Greg Ruby's blog The Fourth Garrideb - Numismatics of Sherlock Holmes republished an interesting article from a 1910 issue of Banker's Magazine which was itself a reprint
from the New York Sun. And here we are republishing it yet again. Thanks to Greg for adding the nice illustration.
Lots of hidden gems like this await researchers and are just a click away with the Newman Numismatic Portal. See the link below to read the original, or perform a search on your own favorite
topics. -Editor
A “soft” $100 note from the First National Bank of Danville, Illinois
“The request for an ‘old soft hundred dollar bill’ has become so frequent of late,” said the ladies teller in an uptown bank, “that I made so bold as to ask a friendly depositor what this feminine
craze for shabby hundred dollar bills stood for.
“’All your hundred dollar bill ladies have autos, I suppose?’ she said. I admitted that most of them had.
“’Most of them have country places within easy motoring distance?’ was her next question. I thought a minute and said that many of them were semi-suburbanites.

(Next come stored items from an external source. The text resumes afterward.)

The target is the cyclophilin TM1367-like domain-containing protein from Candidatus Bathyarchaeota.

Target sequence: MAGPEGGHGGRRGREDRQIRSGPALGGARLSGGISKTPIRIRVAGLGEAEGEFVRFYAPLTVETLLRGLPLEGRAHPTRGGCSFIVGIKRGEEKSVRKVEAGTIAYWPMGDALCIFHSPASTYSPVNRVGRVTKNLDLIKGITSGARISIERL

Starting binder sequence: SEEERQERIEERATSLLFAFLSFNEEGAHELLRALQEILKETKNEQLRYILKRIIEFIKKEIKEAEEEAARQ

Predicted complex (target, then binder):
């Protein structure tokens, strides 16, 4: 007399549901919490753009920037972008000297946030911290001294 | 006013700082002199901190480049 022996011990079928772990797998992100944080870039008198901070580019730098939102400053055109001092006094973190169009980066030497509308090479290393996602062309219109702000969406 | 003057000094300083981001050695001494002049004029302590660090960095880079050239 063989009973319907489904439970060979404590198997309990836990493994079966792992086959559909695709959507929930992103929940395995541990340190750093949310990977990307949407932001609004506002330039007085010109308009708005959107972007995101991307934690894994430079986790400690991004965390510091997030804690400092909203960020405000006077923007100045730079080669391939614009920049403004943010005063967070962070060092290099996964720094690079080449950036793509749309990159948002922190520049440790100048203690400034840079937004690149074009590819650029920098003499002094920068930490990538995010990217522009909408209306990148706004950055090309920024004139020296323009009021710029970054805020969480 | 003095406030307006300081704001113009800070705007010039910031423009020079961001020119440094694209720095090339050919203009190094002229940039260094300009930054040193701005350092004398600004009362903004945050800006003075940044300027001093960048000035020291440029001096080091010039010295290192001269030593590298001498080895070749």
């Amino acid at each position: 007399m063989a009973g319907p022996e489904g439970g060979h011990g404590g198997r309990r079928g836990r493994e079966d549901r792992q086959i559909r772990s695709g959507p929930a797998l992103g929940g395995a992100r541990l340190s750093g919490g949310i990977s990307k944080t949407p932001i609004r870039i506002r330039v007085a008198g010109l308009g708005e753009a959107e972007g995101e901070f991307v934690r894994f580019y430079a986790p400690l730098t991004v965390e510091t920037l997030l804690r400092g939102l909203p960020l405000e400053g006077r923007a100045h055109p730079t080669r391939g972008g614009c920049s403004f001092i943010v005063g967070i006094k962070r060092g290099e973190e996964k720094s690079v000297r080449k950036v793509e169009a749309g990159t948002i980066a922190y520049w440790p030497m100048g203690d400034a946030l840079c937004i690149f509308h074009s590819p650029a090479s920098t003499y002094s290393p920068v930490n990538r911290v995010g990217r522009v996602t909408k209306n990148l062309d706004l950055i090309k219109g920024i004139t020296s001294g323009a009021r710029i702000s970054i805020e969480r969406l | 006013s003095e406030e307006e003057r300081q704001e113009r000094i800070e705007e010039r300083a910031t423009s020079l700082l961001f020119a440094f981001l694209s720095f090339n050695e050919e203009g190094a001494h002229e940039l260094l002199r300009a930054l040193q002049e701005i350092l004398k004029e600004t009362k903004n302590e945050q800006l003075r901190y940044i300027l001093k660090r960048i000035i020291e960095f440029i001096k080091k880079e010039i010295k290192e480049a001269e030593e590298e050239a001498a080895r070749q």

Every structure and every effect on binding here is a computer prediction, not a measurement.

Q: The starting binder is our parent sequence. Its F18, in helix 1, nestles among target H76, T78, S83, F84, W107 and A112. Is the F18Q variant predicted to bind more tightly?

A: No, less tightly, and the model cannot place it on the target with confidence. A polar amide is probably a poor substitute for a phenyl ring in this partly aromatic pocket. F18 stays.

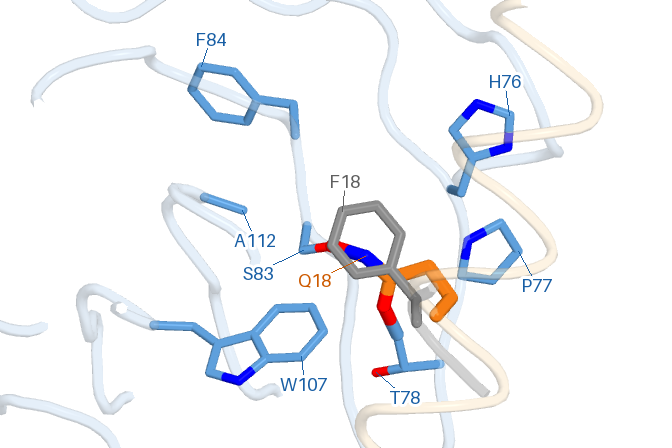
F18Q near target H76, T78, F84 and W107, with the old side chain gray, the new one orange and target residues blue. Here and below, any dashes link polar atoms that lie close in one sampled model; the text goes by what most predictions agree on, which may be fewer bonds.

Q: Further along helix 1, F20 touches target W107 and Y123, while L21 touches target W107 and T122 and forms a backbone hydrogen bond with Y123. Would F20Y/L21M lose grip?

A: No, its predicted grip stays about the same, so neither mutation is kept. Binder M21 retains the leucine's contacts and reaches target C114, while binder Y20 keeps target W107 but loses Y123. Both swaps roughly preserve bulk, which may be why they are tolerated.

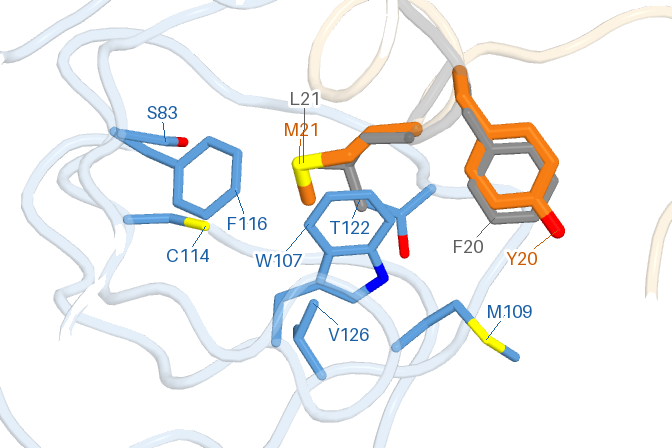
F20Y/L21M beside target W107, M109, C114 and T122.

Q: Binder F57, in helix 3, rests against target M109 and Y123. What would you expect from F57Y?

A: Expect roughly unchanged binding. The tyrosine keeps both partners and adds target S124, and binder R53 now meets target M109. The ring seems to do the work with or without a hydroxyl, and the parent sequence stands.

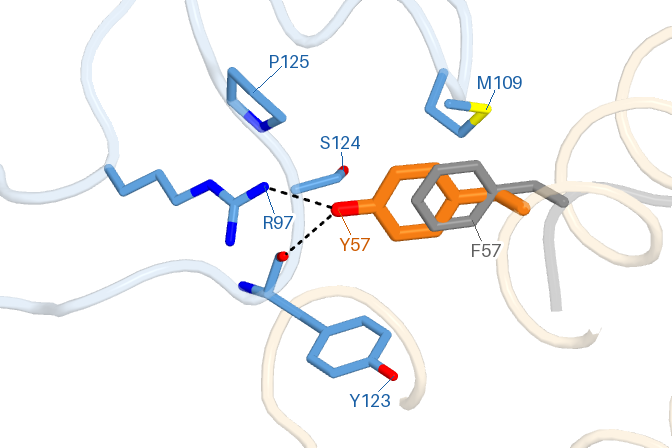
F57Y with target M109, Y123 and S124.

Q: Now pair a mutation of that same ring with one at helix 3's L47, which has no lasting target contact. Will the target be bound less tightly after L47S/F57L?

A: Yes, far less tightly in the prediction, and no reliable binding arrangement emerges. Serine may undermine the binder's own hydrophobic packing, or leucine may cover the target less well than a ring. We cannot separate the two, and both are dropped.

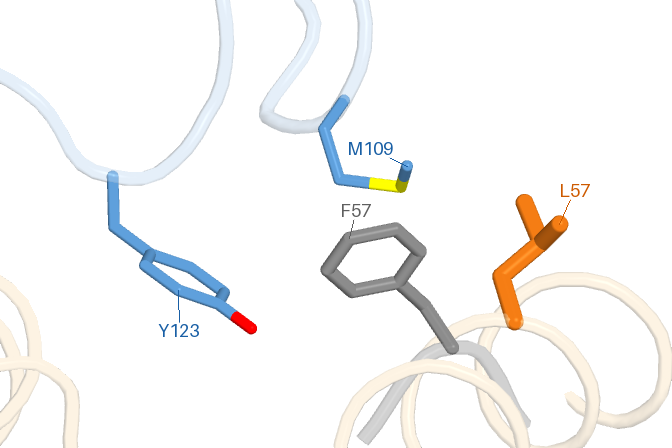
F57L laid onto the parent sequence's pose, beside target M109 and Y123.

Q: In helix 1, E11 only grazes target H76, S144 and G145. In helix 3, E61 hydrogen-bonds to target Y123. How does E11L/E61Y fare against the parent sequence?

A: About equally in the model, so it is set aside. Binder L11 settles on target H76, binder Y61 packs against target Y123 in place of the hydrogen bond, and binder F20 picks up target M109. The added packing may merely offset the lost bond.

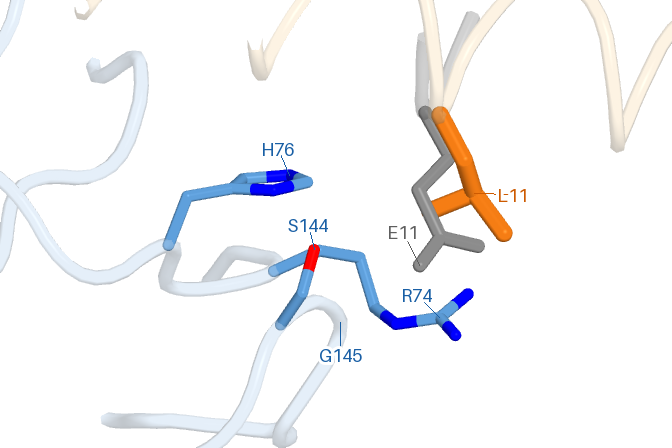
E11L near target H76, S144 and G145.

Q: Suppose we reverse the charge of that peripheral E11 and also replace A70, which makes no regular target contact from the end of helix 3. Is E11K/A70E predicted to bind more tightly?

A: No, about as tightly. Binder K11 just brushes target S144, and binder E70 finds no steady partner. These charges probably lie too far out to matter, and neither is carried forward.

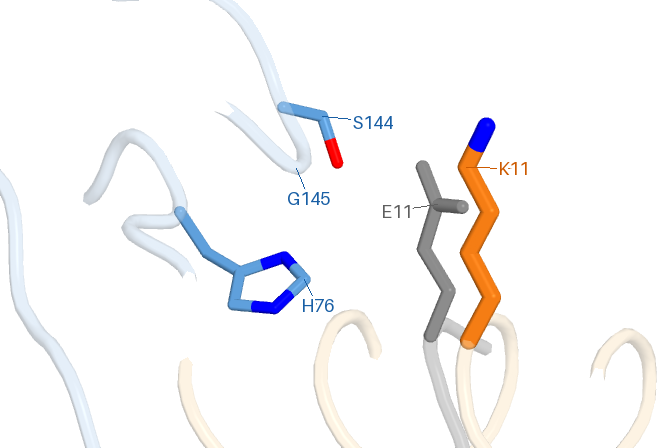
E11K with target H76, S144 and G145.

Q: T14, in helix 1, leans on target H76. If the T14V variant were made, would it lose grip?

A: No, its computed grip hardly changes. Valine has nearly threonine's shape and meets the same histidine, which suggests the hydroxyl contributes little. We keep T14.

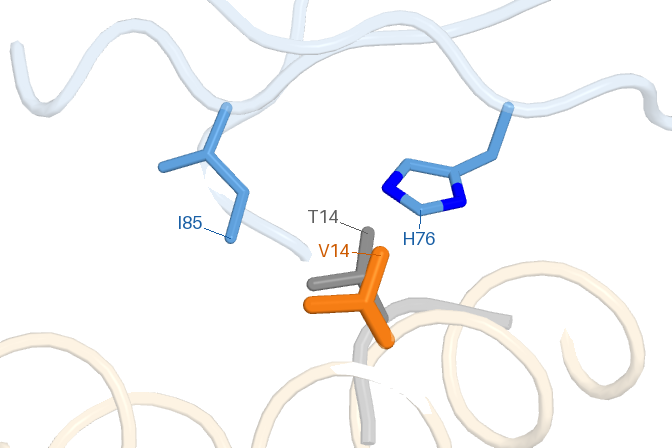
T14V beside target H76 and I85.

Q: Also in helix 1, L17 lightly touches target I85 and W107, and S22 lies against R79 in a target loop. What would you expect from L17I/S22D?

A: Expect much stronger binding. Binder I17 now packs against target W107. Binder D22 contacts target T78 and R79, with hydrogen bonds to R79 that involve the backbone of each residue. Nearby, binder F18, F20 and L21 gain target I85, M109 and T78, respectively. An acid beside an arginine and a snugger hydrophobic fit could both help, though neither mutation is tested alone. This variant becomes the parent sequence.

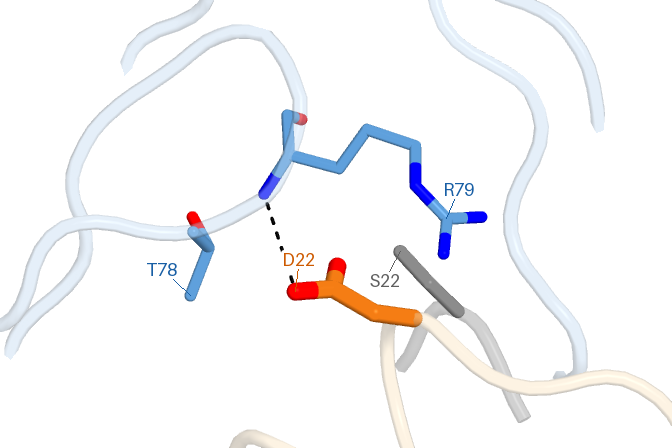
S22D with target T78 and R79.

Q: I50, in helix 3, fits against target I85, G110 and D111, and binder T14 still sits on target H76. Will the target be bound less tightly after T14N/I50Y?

“She then went on to say that if I was any kind of a Sherlock Holmes I’d be able to put these facts together and see that suburban living often necessitate rapid motoring; that this meant arrest
and that bail was a good thing to have on hand. An extra hundred dollar bill, closely wadded and pinned under a cushion of the machine was fairly safe from theft and often saved the situation. A new
bill is too crisp for pinning and is apt to rustle when touched. The old bill’s just the thing for tucking away in a card case or vanity bag or pinning in some pocket of the machine. ‘Quite safe, but
effective,’ was the way she summed up the bailing virtues of the shabby hundred dollar bill.” – New York Sun
To read the Fourth Garrideb article, see:
Those “Soft Hundred Dollar Bills” (1910)
(http://fourthgarrideb.com/2016/11/those-soft-hundred-dollar-bills-1910/)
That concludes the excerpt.